I owe my bread and butter to Ramesh Sippy: Ram Gopal Varma

I owe my bread and butter to Ramesh Sippy: Ram Gopal Varma
Tuesday, September 11, 2007 15:19 IST
By Subhash K Jha, Santa Banta News Network
/> Pooja Bhatt apparently thinks those who care about what's happening around us should see her Dhokha than your Aag.
I'm sorry, I don't buy that. We can't decide what the audiences want to see. They aren't animals in a zoo, caged labeled and ready to be transported at the zoo-keepers' command. Today the audience is so wide and so open to every kind of cinema. I don't see why they'd want to choose the one above the other.

A sense of disappointment that film's title and the characters were changed?
The point is, I never intended to remake Sholay exactly the way it was. Sholay had created a benchmark for technical excellence, background, score, sound design, etc.

If Sholay catapulted Hindi cinema into the new age it wasn't because of its plot which had been done earlier in films like Mera Gaon Mera Desh and later in Karma,China Gate and the Sridevi film Army.

I can think of 25 films with the same theme. It was the genius of Mr Ramesh Sippy and the finesse with which he put together the plot that created an enduring impact. The story of a man taking revenge by hiring mercernaries in a genre done earlier in Japanese in The Seven Samurai and as a spaghetti western in The Magnificent 7.

Sholay is a full-on formula film from Dharmendra and Asrani's comedy to Sanjeev Kumar and Jayaji's intense performances. Gabbar's character almost verged on melodrama. The cumulative impact was stunning on the whole country, most of all me.

I've never met anyone who has interepreted Sholay better than me. I'm the biggest aficionado of Sholay. However I did not set out to make Sholay.

You didn't?
No. Like I said the same theme has been done umpteenth times. It's not the story that gets dated. It's the packaging. Aag took in view the new times, new technology and new tastes and proceeds from there. My idea was to take the theme into a different direction. I was not trying to out-do Sholay.

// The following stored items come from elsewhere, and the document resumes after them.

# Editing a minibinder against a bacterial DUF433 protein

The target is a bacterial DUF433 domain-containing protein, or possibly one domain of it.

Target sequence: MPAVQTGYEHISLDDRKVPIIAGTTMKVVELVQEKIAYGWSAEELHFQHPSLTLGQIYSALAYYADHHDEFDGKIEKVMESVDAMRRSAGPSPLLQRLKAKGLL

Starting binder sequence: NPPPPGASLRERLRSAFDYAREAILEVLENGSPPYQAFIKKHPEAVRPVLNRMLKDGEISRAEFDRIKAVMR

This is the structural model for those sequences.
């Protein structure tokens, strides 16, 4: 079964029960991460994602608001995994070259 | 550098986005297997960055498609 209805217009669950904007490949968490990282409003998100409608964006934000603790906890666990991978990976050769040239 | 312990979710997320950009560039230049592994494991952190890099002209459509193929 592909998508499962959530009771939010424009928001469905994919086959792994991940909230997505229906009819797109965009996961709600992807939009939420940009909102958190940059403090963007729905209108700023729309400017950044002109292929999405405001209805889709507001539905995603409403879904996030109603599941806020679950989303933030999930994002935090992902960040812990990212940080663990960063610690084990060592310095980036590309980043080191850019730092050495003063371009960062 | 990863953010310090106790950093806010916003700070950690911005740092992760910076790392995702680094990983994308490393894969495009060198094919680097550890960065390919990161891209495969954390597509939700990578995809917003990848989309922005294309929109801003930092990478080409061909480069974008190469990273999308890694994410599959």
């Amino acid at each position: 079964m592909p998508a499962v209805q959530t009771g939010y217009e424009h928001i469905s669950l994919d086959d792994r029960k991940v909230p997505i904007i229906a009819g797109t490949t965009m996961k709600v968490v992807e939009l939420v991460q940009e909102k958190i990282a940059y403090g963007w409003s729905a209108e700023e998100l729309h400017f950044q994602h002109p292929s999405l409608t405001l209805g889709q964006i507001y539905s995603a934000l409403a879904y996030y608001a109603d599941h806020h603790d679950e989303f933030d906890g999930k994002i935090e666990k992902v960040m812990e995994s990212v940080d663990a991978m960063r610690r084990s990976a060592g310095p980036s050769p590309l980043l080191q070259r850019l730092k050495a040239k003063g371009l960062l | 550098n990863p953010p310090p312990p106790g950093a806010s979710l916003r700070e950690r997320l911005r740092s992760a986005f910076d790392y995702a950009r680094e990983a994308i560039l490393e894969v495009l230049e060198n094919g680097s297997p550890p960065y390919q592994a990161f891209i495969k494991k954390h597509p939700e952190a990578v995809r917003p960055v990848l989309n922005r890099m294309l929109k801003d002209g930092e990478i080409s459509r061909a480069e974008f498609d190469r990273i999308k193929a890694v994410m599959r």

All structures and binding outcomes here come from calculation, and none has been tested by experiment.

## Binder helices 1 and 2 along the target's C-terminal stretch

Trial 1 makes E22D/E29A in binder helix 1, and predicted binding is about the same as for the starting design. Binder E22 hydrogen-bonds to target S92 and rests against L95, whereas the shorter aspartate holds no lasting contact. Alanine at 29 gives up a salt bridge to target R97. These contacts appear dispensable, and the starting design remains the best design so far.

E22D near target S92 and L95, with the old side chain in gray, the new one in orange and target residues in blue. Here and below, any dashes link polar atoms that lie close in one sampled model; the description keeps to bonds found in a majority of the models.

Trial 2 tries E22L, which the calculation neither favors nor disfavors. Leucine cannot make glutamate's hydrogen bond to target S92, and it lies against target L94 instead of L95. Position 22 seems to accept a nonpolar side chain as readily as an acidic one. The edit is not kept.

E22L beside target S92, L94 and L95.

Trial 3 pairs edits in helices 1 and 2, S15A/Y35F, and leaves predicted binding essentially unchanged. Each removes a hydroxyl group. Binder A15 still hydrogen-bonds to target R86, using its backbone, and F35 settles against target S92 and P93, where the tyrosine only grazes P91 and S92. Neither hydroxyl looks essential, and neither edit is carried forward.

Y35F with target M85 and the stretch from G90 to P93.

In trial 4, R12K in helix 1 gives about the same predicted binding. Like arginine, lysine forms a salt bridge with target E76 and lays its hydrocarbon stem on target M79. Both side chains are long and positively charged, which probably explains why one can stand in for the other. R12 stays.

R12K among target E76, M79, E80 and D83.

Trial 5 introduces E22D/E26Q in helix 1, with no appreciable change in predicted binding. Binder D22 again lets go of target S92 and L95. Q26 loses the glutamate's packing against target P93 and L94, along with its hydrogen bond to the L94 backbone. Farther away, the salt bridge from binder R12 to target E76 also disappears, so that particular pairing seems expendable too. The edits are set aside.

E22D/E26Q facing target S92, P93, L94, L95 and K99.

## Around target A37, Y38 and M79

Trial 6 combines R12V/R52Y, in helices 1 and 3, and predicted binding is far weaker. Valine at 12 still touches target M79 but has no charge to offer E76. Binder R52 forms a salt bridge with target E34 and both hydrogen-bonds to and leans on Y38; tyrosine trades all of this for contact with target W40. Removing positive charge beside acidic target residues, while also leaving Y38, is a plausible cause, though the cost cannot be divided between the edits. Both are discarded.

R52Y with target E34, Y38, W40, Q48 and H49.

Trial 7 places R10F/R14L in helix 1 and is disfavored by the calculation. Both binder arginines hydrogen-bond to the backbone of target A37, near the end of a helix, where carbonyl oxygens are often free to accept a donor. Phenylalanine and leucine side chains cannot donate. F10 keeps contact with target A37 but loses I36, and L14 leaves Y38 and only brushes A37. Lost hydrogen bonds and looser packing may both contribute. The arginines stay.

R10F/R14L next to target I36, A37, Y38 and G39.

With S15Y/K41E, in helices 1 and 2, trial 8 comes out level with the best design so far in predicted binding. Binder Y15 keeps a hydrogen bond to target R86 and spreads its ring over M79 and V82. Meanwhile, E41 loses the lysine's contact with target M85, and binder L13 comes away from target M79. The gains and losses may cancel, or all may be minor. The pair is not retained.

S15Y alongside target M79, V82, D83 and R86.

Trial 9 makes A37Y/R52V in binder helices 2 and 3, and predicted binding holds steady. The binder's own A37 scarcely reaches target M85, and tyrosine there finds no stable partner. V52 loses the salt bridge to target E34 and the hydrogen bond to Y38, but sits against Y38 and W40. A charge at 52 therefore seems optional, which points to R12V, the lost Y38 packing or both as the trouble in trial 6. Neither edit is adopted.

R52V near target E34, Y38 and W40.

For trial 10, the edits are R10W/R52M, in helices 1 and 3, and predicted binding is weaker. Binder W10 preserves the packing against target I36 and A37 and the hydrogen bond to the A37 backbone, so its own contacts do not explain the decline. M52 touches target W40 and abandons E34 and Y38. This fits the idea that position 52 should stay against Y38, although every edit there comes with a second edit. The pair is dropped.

I was doing a homage to Sholay. And it would be foolish of me to think I can better the original.No! See, when Sholay came cinema was the only source of entertainment for the public. Today the options are unlimited.

The characters are interpreted differently.
Of course they are. How can you expect the Basanti of 1975 to be replicated in the Ghungroo of 2007? Basanti was a voluble village -woman. Ghungroo is a street -wise city girl with sharp retorts. Likewise, even if I wanted to make Sushmita play the widow's character as docilely as Jayaji did in Sholay I couldn't.

Sushmita isn't capable of looking submissive or of accepting the wrong that's done to her.

So why did you name it Sholay earlier?
I wanted to draw ettention to my intention of paying a homage. But because of the legal hassles I decided to call it Ram Gopal Varma Ka Sholay, just as Devdas was Sanjay Leela Bhansali's interpretation of Devdas. But then the legal procedure would have taken time. And we couldn't hold back the release.

So I decided on Aag which denotes the Inspector- character (Mohanlal)'s burning desire for revenge. But we couldn't get the title Aag either. I think a film by that title with Govinda in the lead was released 7-8 years back.

So we had to go by RGV's Aag. I'm told Aag sounds very old-school. And I say, thank God for that. RGV's Aag is an old-school entertainer.

You sure there won't be copyright trouble with RGV's Aag?
So far no one has come forward to claim it. Jab hoga to dekha jayega. The title gives the project that formulistic feeling which I wanted. The whole film from the background score to the dialogues and characterization has a very retro- feeling.

Please explain.
Aag is the kind of cinema I grew up on. So I've applied new-age technology to age-old formulas of filmmaking. The reason why those earlier films were called 'formula' films was because they had something for everybody. I believe Aag has it too. I wanted to recapture that old lost feeling of enjoying a full-on formula flick.

A poprcorn film?
Yeah, that's what it is.

If you knew all these problems would've cropped up would you've avoided calling it Sholay?
Yeah I would have avoided it. I never expected so many problems. My intentions weren't underhand. I owe my bread and butter and whatever I am today to Mr Ramesh Sippy. If he didn't make Sholay I'd have never become interested in filmmaking. I'd have remained a civil engineer.

That's what I did for one year. It's another matter that I was thrown out of that job....When I saw Sholay in 1975 at the Ram-Krishna theatre in Hyderabad and saw Ramesh Sippy's name on the posters I decided then and there that this is what I wanted to do.